▶ [Instructions for the task]: Leaving the pictures aside, transcribe only and exactly the lines from the one with "The surrounding interface" through the end of the entries, both included.

▶ [Records for the task]:
──────
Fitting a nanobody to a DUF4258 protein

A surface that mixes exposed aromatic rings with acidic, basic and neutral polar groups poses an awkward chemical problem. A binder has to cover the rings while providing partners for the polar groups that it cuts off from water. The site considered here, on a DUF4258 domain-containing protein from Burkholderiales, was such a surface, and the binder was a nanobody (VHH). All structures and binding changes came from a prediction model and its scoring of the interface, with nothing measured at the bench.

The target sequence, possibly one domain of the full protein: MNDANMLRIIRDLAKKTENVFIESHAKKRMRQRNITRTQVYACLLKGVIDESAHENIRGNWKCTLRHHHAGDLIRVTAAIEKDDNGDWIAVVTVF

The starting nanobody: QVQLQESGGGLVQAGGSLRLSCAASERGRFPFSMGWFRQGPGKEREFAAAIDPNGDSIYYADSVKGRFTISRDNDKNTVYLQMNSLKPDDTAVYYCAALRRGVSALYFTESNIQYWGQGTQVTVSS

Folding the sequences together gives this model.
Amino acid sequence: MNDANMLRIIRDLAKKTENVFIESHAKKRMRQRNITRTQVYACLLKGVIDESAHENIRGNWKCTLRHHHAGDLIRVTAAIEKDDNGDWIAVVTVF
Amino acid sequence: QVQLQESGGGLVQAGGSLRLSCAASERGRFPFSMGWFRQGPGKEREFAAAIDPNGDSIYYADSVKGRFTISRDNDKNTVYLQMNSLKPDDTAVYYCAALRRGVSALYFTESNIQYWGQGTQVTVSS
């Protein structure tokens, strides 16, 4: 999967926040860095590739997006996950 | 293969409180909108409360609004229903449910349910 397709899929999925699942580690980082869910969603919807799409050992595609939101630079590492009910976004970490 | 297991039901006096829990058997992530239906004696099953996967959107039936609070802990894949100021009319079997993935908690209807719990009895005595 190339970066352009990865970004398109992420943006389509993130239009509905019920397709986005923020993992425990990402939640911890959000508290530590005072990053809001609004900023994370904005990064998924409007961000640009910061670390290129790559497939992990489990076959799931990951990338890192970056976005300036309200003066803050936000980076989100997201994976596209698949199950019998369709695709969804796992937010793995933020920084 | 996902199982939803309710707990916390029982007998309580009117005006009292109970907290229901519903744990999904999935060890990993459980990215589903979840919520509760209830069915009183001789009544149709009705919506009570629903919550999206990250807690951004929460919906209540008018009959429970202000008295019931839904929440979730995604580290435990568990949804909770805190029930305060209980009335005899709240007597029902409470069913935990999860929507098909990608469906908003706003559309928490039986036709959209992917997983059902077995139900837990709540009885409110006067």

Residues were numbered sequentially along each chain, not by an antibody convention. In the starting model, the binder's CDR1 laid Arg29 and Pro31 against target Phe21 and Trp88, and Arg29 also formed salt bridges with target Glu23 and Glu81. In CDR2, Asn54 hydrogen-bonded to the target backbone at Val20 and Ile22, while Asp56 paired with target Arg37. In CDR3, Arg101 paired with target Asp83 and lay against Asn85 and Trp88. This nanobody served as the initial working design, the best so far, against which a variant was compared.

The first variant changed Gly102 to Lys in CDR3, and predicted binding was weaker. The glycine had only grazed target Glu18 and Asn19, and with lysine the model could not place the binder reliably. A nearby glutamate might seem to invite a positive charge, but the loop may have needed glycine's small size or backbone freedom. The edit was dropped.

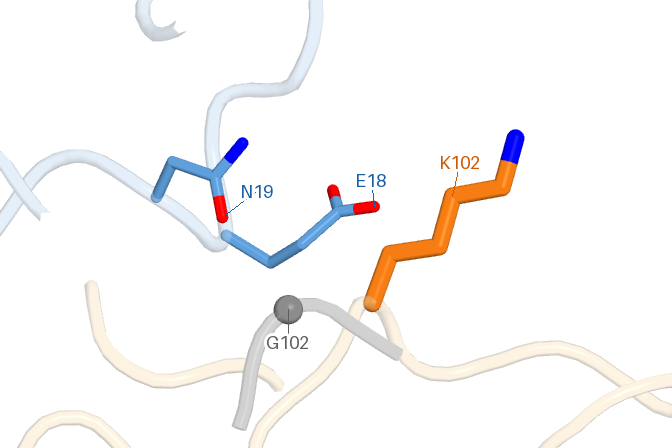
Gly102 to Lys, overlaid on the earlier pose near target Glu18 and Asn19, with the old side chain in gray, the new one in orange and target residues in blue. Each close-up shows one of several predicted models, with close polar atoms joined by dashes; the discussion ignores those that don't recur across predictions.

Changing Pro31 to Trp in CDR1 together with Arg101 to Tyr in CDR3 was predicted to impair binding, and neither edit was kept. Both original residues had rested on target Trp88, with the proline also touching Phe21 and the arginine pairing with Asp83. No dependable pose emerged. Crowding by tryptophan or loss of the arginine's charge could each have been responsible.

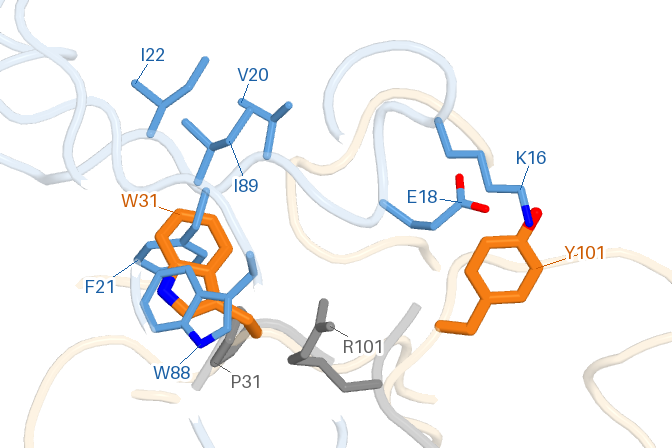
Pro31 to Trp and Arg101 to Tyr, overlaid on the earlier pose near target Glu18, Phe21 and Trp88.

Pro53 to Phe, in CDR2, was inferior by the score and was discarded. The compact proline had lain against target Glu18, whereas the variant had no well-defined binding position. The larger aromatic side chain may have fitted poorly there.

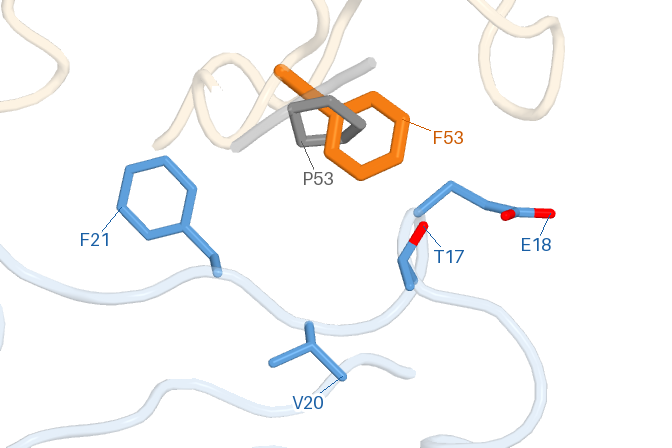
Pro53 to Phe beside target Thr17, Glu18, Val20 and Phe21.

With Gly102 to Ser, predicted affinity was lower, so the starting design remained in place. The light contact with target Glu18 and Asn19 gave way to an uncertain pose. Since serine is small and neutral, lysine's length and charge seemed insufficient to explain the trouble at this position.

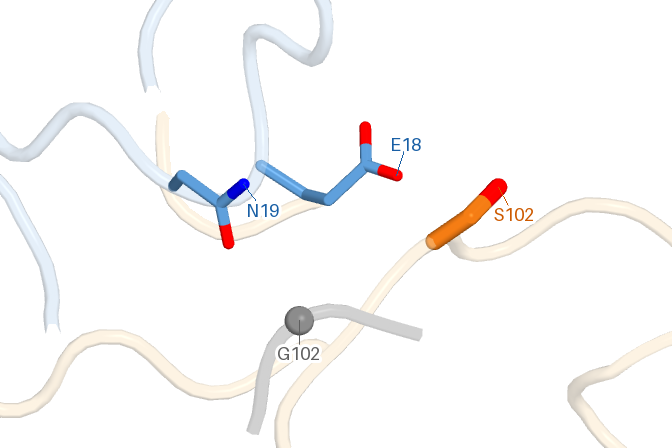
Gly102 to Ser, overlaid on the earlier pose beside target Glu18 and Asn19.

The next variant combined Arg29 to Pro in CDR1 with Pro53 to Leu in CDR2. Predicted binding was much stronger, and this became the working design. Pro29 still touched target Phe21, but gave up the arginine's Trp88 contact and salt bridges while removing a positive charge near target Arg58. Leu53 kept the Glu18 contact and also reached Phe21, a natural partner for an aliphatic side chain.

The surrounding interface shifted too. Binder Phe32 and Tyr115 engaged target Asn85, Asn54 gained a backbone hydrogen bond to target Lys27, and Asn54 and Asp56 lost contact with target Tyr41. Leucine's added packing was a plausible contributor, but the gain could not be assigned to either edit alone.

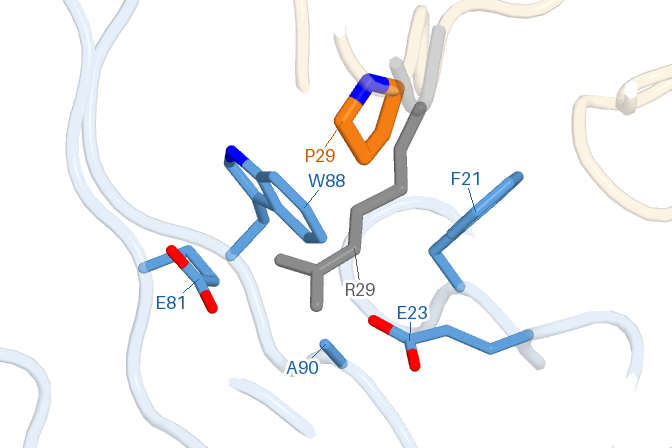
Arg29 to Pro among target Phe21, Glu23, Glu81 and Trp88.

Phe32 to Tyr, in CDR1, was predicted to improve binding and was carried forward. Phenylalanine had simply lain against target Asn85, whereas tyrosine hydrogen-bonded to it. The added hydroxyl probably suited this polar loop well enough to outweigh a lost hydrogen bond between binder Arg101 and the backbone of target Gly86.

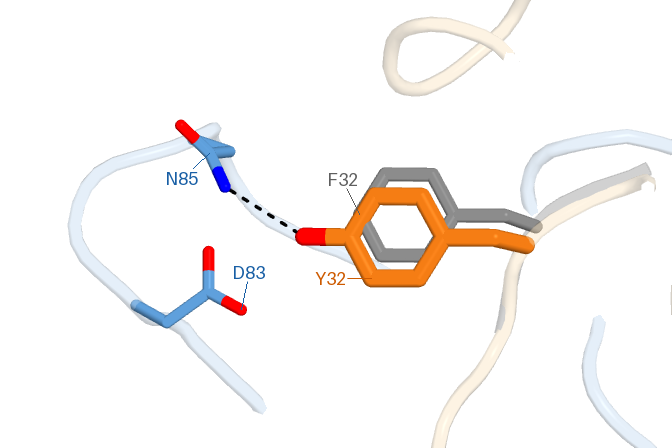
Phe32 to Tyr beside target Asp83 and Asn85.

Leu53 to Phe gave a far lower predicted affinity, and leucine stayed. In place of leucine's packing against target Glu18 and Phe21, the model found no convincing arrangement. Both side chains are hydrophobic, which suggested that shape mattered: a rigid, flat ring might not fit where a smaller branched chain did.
──────
▶ [Answer to this exercise]:
The surrounding interface shifted too. Binder Phe32 and Tyr115 engaged target Asn85, Asn54 gained a backbone hydrogen bond to target Lys27, and Asn54 and Asp56 lost contact with target Tyr41. Leucine's added packing was a plausible contributor, but the gain could not be assigned to either edit alone.

Arg29 to Pro among target Phe21, Glu23, Glu81 and Trp88.

Phe32 to Tyr, in CDR1, was predicted to improve binding and was carried forward. Phenylalanine had simply lain against target Asn85, whereas tyrosine hydrogen-bonded to it. The added hydroxyl probably suited this polar loop well enough to outweigh a lost hydrogen bond between binder Arg101 and the backbone of target Gly86.

Phe32 to Tyr beside target Asp83 and Asn85.

Leu53 to Phe gave a far lower predicted affinity, and leucine stayed. In place of leucine's packing against target Glu18 and Phe21, the model found no convincing arrangement. Both side chains are hydrophobic, which suggested that shape mattered: a rigid, flat ring might not fit where a smaller branched chain did.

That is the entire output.